**Required work**
Could you give again exactly, and only, the lines from the one holding "Biochemist: Characterise the outcome of VH Gly31Asn/VL" through the end of the data, both ends included, with pictures left out?

Recorded data:
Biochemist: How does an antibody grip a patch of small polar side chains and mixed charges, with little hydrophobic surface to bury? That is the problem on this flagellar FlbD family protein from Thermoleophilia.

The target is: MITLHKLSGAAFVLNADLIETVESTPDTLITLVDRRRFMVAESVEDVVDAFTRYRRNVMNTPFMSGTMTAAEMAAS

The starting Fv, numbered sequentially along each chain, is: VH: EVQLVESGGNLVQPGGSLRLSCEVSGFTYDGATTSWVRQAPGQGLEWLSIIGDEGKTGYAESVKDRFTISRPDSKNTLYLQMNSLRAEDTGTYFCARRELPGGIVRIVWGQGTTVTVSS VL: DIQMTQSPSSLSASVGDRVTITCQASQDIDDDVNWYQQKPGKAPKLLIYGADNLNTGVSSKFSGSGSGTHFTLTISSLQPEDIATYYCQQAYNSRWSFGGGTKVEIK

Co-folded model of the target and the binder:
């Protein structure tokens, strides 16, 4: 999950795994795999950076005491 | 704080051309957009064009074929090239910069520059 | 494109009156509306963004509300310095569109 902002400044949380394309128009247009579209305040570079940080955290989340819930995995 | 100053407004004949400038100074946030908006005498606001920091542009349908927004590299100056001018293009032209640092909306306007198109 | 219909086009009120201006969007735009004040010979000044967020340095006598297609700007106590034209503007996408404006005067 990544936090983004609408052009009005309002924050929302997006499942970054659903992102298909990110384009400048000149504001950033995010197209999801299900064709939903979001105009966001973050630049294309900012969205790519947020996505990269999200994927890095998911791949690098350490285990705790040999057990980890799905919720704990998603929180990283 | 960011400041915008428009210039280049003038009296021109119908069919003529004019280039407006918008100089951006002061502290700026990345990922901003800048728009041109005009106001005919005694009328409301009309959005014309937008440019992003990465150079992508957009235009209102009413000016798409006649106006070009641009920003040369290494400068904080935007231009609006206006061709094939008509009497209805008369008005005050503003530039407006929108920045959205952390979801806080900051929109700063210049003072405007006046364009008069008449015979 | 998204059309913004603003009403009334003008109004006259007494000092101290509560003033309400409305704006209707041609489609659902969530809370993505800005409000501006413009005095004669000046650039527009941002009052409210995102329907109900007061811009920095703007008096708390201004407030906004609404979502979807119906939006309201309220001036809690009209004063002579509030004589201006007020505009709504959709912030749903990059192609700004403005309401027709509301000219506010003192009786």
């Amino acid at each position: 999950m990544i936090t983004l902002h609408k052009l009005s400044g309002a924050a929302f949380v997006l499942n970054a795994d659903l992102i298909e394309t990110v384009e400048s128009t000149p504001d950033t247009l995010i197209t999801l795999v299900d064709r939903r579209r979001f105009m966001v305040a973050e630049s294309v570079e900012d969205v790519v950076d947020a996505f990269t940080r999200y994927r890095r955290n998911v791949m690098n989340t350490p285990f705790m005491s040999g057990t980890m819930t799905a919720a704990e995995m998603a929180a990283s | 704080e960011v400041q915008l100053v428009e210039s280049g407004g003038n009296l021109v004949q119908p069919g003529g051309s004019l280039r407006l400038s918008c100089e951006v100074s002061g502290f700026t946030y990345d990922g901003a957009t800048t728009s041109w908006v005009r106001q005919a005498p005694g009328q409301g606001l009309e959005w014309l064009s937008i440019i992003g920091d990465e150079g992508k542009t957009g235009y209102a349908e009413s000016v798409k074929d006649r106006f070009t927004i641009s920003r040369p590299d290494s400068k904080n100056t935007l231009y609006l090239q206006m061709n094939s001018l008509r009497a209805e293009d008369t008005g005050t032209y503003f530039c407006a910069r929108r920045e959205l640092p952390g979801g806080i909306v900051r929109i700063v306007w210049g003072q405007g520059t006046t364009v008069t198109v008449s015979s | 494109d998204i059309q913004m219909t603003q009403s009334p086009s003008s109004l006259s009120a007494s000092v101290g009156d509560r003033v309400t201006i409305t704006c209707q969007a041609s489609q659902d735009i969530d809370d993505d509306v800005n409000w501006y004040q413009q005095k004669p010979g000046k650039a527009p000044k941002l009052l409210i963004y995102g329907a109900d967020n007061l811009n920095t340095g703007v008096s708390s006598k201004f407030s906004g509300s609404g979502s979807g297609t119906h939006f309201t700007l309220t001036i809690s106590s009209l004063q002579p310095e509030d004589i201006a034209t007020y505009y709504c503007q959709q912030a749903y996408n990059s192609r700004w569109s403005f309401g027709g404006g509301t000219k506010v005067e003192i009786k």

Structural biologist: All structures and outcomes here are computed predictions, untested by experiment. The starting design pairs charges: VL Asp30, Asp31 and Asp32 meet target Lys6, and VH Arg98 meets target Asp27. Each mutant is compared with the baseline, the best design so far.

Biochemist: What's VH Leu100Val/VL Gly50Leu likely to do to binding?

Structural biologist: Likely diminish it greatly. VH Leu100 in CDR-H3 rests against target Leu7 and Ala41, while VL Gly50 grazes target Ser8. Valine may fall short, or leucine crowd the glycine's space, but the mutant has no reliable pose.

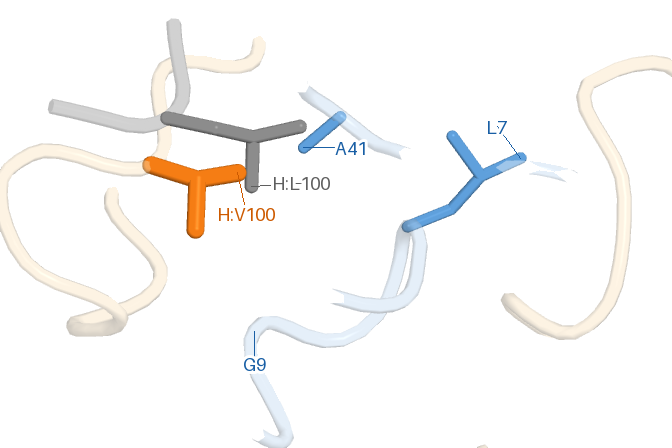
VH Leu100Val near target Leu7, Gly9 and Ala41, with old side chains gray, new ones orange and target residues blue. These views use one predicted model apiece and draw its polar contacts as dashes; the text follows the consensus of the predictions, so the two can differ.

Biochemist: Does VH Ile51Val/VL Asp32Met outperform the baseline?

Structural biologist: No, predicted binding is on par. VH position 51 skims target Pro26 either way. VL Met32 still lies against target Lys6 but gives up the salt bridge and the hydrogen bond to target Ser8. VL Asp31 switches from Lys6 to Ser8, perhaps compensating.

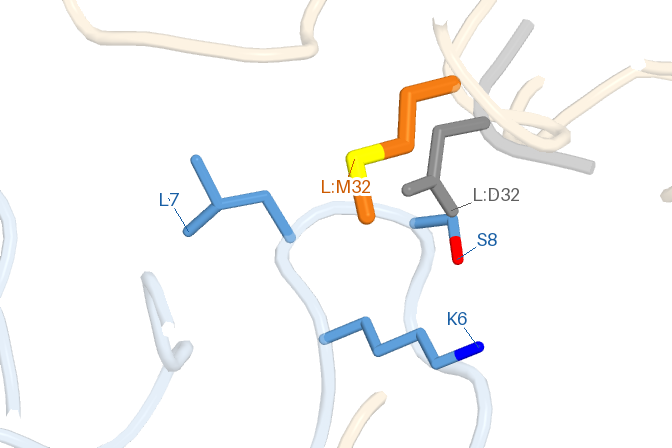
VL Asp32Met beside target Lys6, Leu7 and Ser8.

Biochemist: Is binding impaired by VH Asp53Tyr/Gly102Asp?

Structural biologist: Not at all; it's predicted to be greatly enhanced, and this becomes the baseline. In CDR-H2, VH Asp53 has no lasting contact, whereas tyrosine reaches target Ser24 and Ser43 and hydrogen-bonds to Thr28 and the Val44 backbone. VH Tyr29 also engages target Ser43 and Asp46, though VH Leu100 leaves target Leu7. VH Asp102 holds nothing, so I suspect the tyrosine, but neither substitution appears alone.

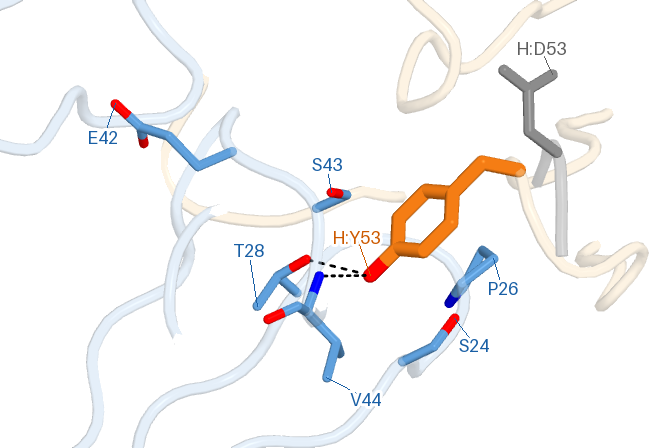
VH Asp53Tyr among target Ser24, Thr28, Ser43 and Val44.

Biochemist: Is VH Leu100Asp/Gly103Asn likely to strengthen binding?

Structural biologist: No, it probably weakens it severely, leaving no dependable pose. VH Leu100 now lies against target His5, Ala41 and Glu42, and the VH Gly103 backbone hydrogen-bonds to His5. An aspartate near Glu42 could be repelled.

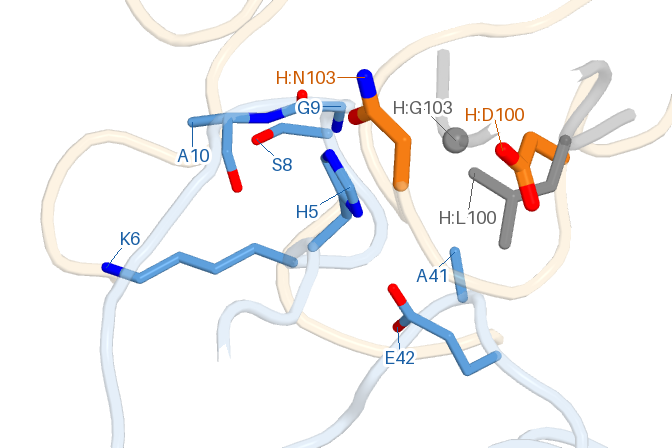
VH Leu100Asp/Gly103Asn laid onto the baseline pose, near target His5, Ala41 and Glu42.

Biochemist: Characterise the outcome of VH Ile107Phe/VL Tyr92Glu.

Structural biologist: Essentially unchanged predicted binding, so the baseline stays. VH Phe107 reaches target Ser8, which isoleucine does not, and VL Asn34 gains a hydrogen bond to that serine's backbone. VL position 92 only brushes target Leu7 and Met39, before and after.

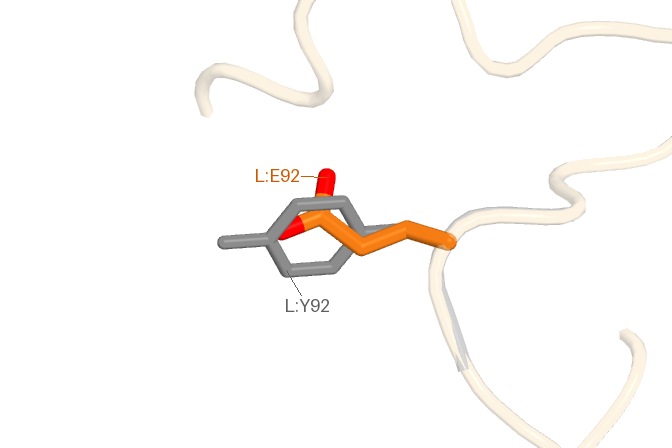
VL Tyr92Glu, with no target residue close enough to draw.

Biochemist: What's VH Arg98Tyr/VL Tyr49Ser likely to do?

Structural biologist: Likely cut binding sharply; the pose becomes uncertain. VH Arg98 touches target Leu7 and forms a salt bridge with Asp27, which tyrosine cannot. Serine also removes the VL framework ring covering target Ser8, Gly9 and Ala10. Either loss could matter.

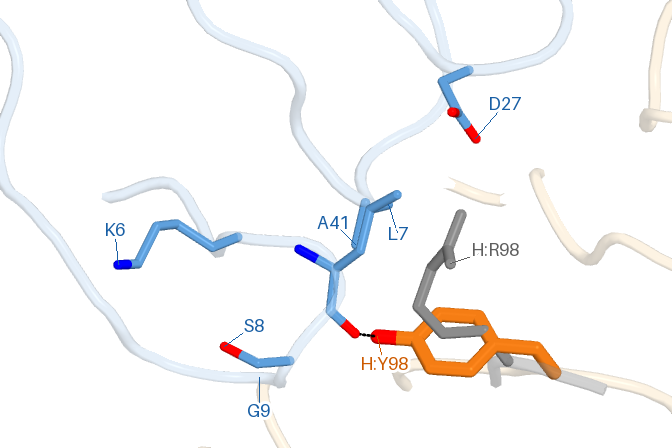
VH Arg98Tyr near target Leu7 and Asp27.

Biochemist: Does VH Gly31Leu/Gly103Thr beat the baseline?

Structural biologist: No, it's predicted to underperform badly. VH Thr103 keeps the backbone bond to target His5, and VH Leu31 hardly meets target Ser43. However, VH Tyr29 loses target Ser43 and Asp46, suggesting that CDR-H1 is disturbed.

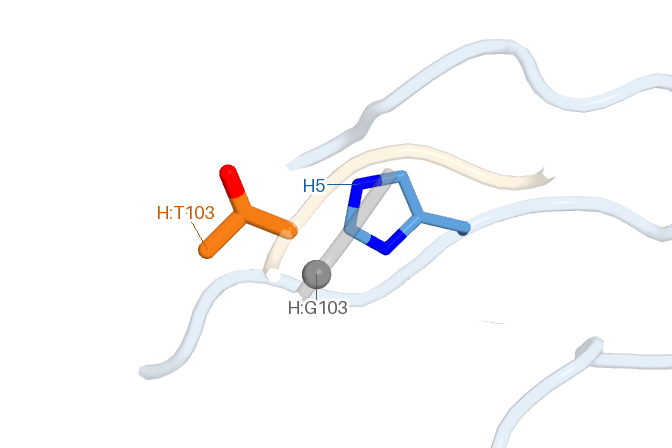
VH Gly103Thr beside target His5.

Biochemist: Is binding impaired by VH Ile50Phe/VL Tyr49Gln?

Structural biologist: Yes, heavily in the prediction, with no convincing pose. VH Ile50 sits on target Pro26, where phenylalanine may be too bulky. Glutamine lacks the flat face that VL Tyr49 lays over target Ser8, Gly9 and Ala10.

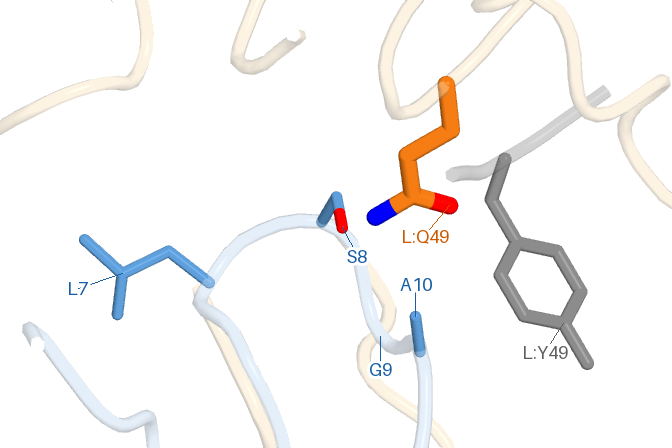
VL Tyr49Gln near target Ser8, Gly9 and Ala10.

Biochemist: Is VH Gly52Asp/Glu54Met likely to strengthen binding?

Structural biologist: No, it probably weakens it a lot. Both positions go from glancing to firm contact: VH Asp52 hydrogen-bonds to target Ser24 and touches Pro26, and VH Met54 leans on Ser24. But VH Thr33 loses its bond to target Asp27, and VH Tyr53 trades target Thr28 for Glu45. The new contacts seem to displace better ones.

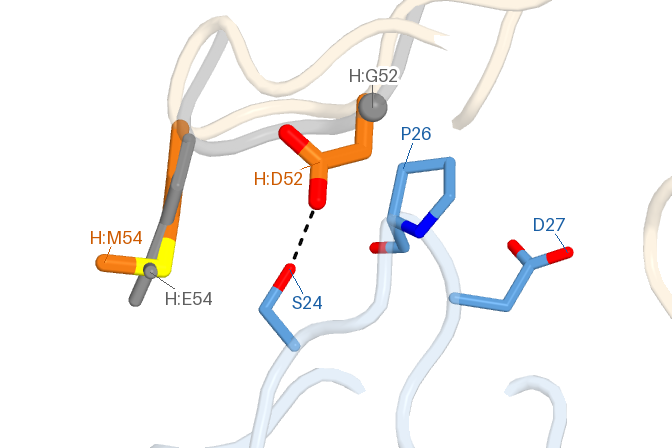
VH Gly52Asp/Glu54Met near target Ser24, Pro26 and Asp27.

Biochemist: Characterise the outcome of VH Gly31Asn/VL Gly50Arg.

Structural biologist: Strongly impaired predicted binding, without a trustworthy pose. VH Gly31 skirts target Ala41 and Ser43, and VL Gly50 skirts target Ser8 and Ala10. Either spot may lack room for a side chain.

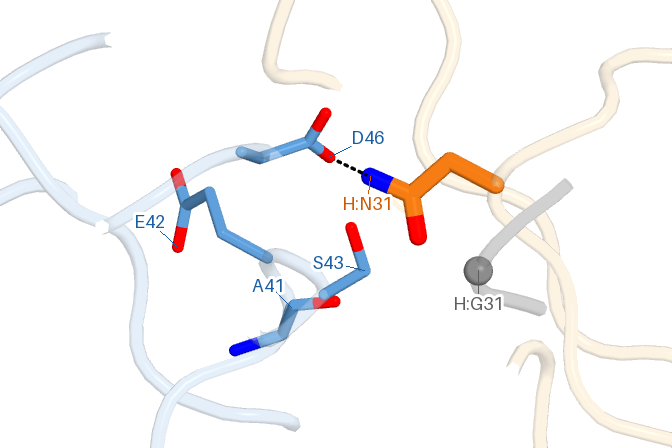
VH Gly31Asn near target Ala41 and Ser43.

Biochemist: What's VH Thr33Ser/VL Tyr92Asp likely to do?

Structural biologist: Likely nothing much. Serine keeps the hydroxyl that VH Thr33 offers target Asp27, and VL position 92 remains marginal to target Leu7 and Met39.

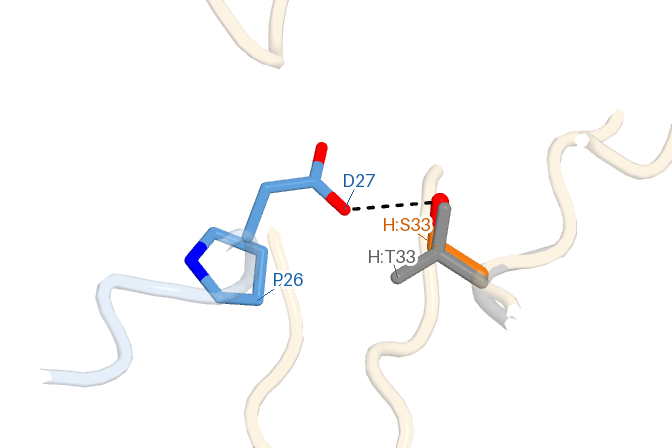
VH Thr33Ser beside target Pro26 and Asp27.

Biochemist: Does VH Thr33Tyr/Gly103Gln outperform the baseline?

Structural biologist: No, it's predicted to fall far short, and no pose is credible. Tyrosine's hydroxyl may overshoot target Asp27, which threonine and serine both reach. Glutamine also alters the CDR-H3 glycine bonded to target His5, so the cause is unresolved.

**Answer section**
Biochemist: Characterise the outcome of VH Gly31Asn/VL Gly50Arg.

Structural biologist: Strongly impaired predicted binding, without a trustworthy pose. VH Gly31 skirts target Ala41 and Ser43, and VL Gly50 skirts target Ser8 and Ala10. Either spot may lack room for a side chain.

VH Gly31Asn near target Ala41 and Ser43.

Biochemist: What's VH Thr33Ser/VL Tyr92Asp likely to do?

Structural biologist: Likely nothing much. Serine keeps the hydroxyl that VH Thr33 offers target Asp27, and VL position 92 remains marginal to target Leu7 and Met39.

VH Thr33Ser beside target Pro26 and Asp27.

Biochemist: Does VH Thr33Tyr/Gly103Gln outperform the baseline?

Structural biologist: No, it's predicted to fall far short, and no pose is credible. Tyrosine's hydroxyl may overshoot target Asp27, which threonine and serine both reach. Glutamine also alters the CDR-H3 glycine bonded to target His5, so the cause is unresolved.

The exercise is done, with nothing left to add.